DIRECTIONS:
Examine the entries below, count the lines holding the string "helix", and respond with the number only.

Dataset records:
- - -
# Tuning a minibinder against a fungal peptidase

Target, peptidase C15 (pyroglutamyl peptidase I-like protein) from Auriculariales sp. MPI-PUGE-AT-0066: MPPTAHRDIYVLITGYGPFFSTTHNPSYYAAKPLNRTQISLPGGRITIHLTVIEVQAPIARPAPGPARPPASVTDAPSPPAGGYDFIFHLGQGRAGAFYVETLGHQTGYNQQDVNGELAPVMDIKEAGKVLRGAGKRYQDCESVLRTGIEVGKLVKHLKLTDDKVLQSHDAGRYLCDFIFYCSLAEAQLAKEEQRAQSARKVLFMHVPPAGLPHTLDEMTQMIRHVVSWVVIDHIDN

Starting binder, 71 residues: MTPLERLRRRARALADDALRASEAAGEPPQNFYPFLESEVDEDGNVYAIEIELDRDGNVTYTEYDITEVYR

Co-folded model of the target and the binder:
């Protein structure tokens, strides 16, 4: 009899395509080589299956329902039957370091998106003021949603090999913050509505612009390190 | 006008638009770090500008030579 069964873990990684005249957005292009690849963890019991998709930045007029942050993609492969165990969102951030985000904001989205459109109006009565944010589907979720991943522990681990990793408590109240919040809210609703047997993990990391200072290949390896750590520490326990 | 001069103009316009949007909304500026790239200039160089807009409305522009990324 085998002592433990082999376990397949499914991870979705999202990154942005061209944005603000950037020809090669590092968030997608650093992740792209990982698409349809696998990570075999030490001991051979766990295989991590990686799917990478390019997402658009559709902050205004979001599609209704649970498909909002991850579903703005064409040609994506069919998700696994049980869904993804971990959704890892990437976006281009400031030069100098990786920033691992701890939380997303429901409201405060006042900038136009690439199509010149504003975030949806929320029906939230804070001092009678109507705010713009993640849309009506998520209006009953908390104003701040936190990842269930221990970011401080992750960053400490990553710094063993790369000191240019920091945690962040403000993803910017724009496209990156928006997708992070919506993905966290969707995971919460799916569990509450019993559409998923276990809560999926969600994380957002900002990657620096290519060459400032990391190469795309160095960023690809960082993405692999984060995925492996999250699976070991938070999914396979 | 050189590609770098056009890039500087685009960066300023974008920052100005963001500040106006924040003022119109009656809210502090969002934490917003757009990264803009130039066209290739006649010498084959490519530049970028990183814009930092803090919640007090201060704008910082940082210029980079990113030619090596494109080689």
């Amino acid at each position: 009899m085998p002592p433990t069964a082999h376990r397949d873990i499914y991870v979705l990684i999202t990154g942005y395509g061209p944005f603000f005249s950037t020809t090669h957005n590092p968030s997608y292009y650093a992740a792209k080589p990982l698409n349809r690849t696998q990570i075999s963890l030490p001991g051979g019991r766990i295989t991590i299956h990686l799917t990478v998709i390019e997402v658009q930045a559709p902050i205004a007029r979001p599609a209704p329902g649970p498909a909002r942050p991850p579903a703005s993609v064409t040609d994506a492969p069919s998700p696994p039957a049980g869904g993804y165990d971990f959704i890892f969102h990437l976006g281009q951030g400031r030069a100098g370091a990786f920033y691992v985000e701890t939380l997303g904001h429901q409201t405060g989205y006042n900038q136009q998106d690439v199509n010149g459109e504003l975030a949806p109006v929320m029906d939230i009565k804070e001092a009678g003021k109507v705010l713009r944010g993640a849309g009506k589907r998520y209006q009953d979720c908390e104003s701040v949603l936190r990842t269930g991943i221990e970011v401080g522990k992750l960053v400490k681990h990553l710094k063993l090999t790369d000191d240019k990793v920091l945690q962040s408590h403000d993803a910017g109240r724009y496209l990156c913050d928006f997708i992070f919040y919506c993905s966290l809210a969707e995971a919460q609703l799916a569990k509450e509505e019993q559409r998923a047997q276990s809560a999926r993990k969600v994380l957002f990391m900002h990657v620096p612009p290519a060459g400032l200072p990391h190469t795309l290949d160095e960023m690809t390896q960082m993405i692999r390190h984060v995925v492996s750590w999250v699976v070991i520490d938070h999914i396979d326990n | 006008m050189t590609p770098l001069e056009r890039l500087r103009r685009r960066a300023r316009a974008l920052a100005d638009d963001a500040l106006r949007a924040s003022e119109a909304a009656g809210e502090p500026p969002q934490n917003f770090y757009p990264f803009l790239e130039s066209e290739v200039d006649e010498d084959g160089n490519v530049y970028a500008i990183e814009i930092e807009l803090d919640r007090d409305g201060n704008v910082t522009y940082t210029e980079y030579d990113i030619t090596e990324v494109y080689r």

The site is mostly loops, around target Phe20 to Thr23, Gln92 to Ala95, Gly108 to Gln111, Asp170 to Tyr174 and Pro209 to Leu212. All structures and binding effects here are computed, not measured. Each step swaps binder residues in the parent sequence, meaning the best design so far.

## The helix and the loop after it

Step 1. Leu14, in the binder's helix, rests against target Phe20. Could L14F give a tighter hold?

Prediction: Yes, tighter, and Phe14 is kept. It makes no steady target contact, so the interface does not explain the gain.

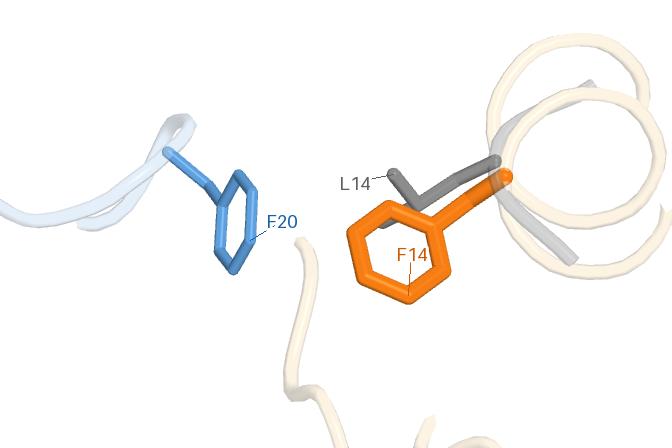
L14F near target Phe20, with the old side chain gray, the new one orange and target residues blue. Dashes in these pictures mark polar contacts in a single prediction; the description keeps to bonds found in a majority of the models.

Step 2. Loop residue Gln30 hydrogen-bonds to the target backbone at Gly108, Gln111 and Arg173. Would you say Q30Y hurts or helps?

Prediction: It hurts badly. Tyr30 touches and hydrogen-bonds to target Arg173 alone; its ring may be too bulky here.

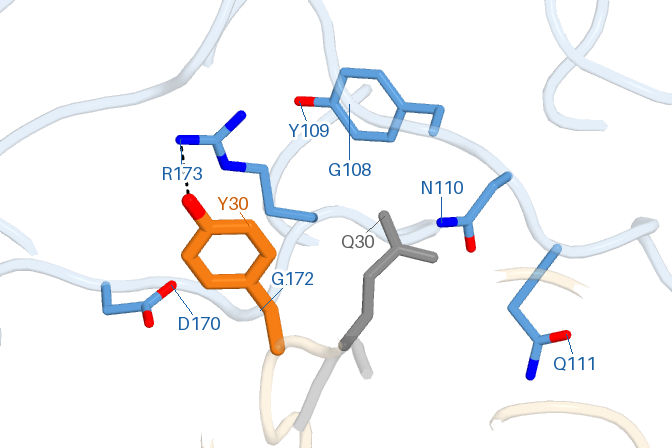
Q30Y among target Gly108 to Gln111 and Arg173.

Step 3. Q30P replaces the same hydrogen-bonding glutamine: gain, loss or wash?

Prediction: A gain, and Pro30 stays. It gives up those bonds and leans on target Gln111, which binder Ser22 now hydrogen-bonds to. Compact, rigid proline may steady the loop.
- - -
ANSWER TO THE PROBLEM:
2